Verhangener Himmel über Sinsheim: Corona-bedingt kommt es zu einem deutlichen Rückgang bei den Gewerbesteuer- und Einkommensteuereinnahmen. Die Spielräume für große Projekte werden deutlich kleiner. Foto: Tim Kegel
Von Christian Beck
Sinsheim. Die Zahl der Corona-Infizierten im Rhein-Neckar-Kreis steigt. Und die Aussichten werden schlechter: Dem städtischen Haushalt fehlen Millionen Euro, sagt Oberbürgermeister Jörg Albrecht. Dass große Projekte geschoben oder gestrichen werden müssen, gilt als wahrscheinlich. Doch der wohl stark verschlankte Haushalt kann offenbar ohnehin nicht in diesem Jahr verabschiedet werden. Denn der Gemeinderat wollte im Rahmen einer Klausurtagung an diesem Freitag ausführlich darüber beraten. Diese wurde am Donnerstag abgesagt – um Vorbildfunktion auszuüben, heißt es aus dem Rathaus.
Realschule-Sanierung, Neubau des Feuerwehrgerätehauses: Dies sind nur zwei Projekte von vielen. Beide kosten mehrere Millionen Euro. Und beide Vorhaben wurden schon einmal verschoben. Ob das ein weiteres Mal der Fall sein wird, muss der Gemeinderat entscheiden. Doch die Spielräume werden wohl deutlich kleiner. Für diese und für weitere Vorhaben. Denn die Finanzlage ist laut OB "katastrophal", die Rückgänge bei der Gewerbe- und Einkommenssteuer enorm. "Und ich glaube nicht, dass sich die Lage schnell bessert", fügt Albrecht hinzu. So werde sich der Faktor Kurzarbeitergeld wohl erst im kommenden Jahr so richtig bemerkbar machen. Die finanziell besonders kritische Phase sieht der OB für das Jahr 2022/23.
Der Gürtel muss also enger geschnallt werden. Doch wo? Eine Prioritätenliste gibt es laut Albrecht nicht. Beachtet würden aber Aspekte wie: Gibt es Zuschüsse? Läuft ein Sanierungsgebiet aus? Wie weit sind die Planungen? Über welchen Zeitraum erstreckt sich das Projekt? Und wie viele Emotionen stecken in einem Vorhaben? Mithilfe dieser und weiterer Kriterien soll "ein breiter Konsens" im Gemeinderat geschaffen werden, wofür das Geld, das noch bleibt, ausgegeben wird.

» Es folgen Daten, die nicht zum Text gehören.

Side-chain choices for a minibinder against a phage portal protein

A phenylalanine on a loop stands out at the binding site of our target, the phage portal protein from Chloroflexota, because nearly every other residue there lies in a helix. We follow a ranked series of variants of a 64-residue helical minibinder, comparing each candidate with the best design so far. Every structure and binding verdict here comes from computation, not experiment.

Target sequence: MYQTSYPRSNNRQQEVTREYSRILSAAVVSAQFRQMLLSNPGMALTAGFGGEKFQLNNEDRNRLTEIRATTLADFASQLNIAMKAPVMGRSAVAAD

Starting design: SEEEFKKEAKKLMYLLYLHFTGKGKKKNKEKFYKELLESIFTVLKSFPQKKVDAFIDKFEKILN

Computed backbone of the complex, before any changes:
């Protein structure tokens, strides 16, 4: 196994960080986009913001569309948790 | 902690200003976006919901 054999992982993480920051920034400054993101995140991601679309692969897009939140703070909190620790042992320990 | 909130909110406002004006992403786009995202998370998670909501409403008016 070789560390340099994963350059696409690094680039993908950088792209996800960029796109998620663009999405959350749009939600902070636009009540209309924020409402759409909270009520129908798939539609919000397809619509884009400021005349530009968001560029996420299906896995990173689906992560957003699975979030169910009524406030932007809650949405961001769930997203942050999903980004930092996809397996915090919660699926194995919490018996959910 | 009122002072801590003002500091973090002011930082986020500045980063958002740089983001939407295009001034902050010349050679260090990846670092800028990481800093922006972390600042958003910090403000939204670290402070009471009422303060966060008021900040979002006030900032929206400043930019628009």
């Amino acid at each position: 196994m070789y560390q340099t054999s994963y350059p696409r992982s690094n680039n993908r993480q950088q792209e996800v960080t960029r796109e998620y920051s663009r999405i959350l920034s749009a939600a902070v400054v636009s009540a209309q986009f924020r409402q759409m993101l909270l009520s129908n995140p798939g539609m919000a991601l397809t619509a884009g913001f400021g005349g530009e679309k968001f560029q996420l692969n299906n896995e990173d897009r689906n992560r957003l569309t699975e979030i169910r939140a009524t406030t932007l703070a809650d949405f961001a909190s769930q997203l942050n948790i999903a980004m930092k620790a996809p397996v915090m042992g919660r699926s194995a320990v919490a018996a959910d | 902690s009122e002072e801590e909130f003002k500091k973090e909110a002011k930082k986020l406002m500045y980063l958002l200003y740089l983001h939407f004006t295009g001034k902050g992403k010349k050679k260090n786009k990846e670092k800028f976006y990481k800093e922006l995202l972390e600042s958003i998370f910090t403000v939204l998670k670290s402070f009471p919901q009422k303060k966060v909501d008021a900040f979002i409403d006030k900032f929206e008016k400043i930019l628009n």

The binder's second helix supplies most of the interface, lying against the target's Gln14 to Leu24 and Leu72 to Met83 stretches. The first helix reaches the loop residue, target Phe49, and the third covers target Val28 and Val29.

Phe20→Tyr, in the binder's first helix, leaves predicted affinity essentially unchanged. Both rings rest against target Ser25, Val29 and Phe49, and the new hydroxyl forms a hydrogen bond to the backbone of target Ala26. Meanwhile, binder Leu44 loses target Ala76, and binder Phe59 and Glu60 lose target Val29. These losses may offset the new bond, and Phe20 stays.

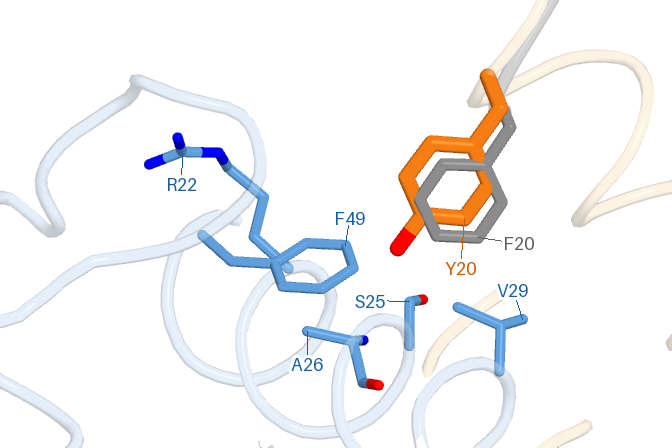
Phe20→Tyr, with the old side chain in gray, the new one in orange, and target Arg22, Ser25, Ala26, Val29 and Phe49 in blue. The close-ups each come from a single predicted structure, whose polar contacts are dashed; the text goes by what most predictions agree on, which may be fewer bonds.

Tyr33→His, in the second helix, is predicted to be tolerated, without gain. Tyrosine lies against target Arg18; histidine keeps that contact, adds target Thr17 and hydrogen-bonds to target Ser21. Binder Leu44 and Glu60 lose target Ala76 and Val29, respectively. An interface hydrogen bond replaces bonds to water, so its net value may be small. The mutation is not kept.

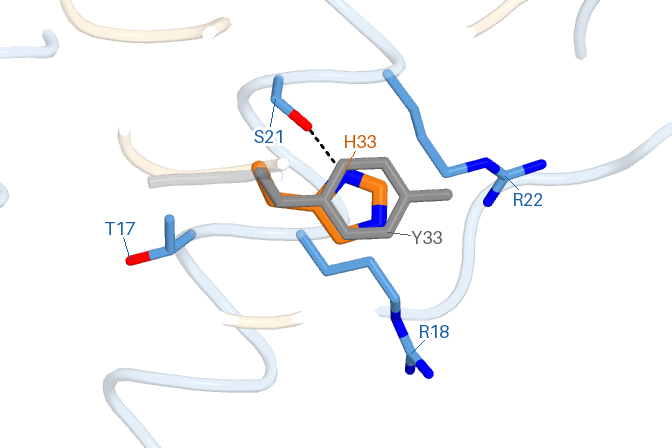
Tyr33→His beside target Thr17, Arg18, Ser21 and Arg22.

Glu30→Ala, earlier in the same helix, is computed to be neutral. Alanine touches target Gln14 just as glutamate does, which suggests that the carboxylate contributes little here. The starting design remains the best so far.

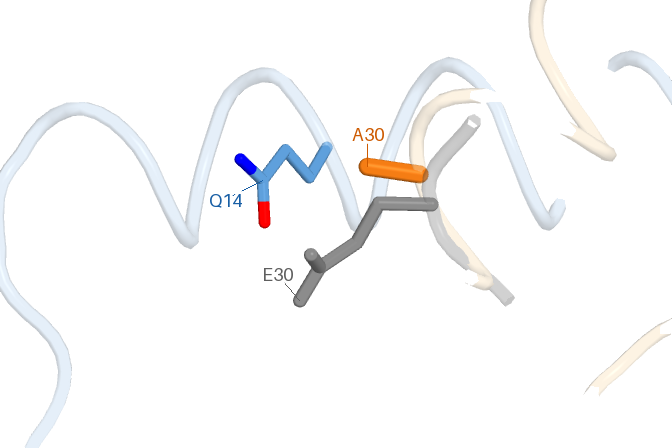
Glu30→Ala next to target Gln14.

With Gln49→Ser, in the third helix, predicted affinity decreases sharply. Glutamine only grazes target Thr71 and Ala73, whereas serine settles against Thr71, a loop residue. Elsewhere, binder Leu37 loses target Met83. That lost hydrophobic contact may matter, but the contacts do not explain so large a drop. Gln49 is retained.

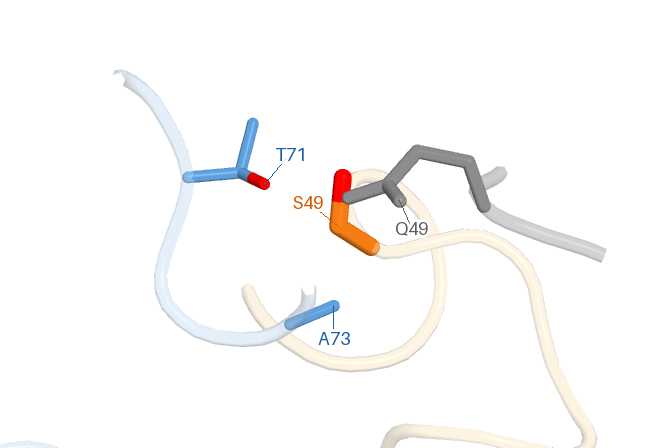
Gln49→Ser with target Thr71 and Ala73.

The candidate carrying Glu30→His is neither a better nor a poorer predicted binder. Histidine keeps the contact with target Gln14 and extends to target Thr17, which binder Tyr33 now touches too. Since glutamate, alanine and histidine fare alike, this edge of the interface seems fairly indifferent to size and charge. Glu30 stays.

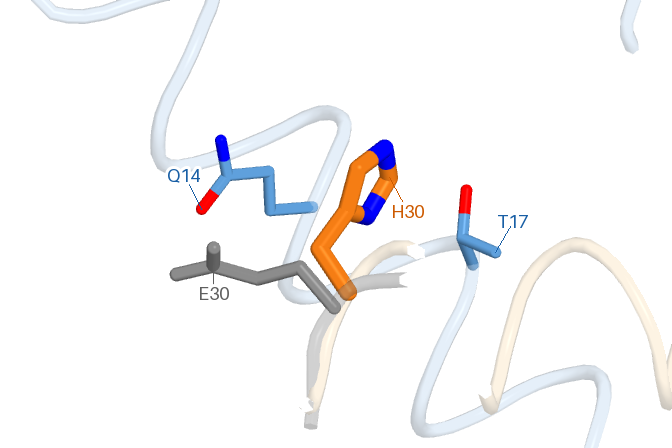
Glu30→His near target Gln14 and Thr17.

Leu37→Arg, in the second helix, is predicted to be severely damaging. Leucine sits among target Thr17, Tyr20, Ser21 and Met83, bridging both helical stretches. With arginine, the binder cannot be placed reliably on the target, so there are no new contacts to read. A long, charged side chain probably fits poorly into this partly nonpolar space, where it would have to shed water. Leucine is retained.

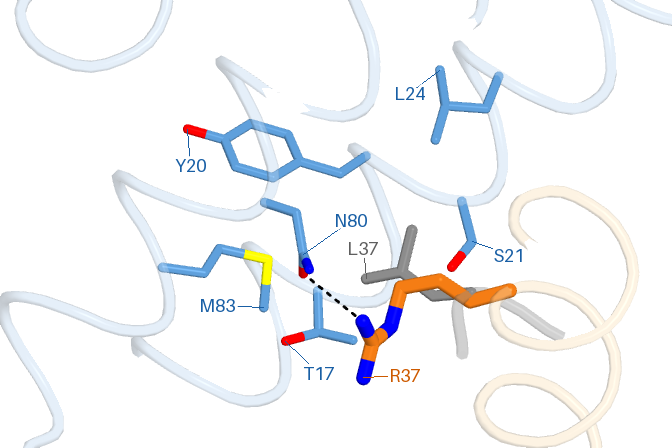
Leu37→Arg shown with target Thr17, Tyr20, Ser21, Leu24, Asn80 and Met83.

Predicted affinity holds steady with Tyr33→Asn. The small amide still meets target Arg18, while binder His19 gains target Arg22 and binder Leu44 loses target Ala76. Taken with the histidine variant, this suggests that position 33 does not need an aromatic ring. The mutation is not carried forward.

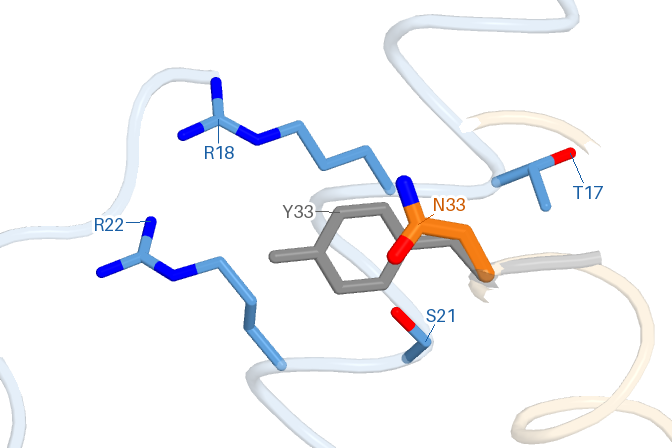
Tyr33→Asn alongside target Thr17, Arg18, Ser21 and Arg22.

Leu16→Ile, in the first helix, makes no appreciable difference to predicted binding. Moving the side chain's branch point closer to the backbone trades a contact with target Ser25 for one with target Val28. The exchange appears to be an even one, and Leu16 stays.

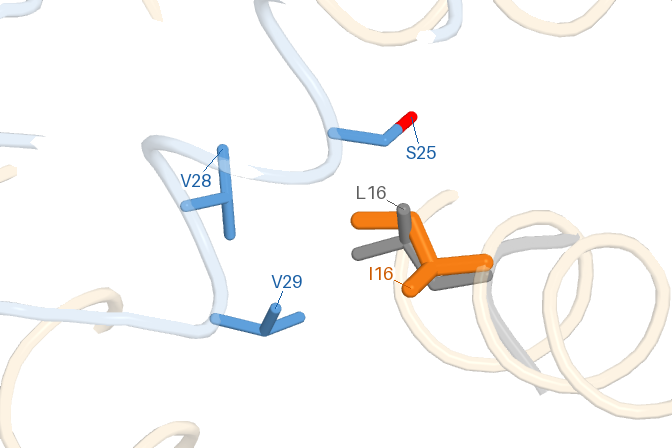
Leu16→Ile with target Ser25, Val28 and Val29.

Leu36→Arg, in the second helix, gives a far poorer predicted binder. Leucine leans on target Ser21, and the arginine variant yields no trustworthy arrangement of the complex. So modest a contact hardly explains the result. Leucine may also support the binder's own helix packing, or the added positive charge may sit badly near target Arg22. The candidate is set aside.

Doch Enttäuschungen werde es auf jeden Fall geben.
Dass der Gemeinderat am kommenden Dienstag zusammenkommt, gilt, Stand Donnerstagabend, als wahrscheinlich. Denn das Gremium sei wichtig für die Aufrechterhaltung der Betriebsabläufe. Doch mittlerweile scheint man an einem Punkt angekommen zu sein, an dem wieder vieles hinterfragt wird. Die Verwaltungsspitze in Form von sämtlichen Amtsleitern wäre komplett bei der Klausurtagung vertreten gewesen – zu gefährlich, sagt Albrecht. Bei einer Erkrankung wäre das Rathaus lahmgelegt. Und der OB legt Wert darauf, dass ein städtischen Treffen nicht dazu beiträgt, dass sich noch mehr Leute anstecken.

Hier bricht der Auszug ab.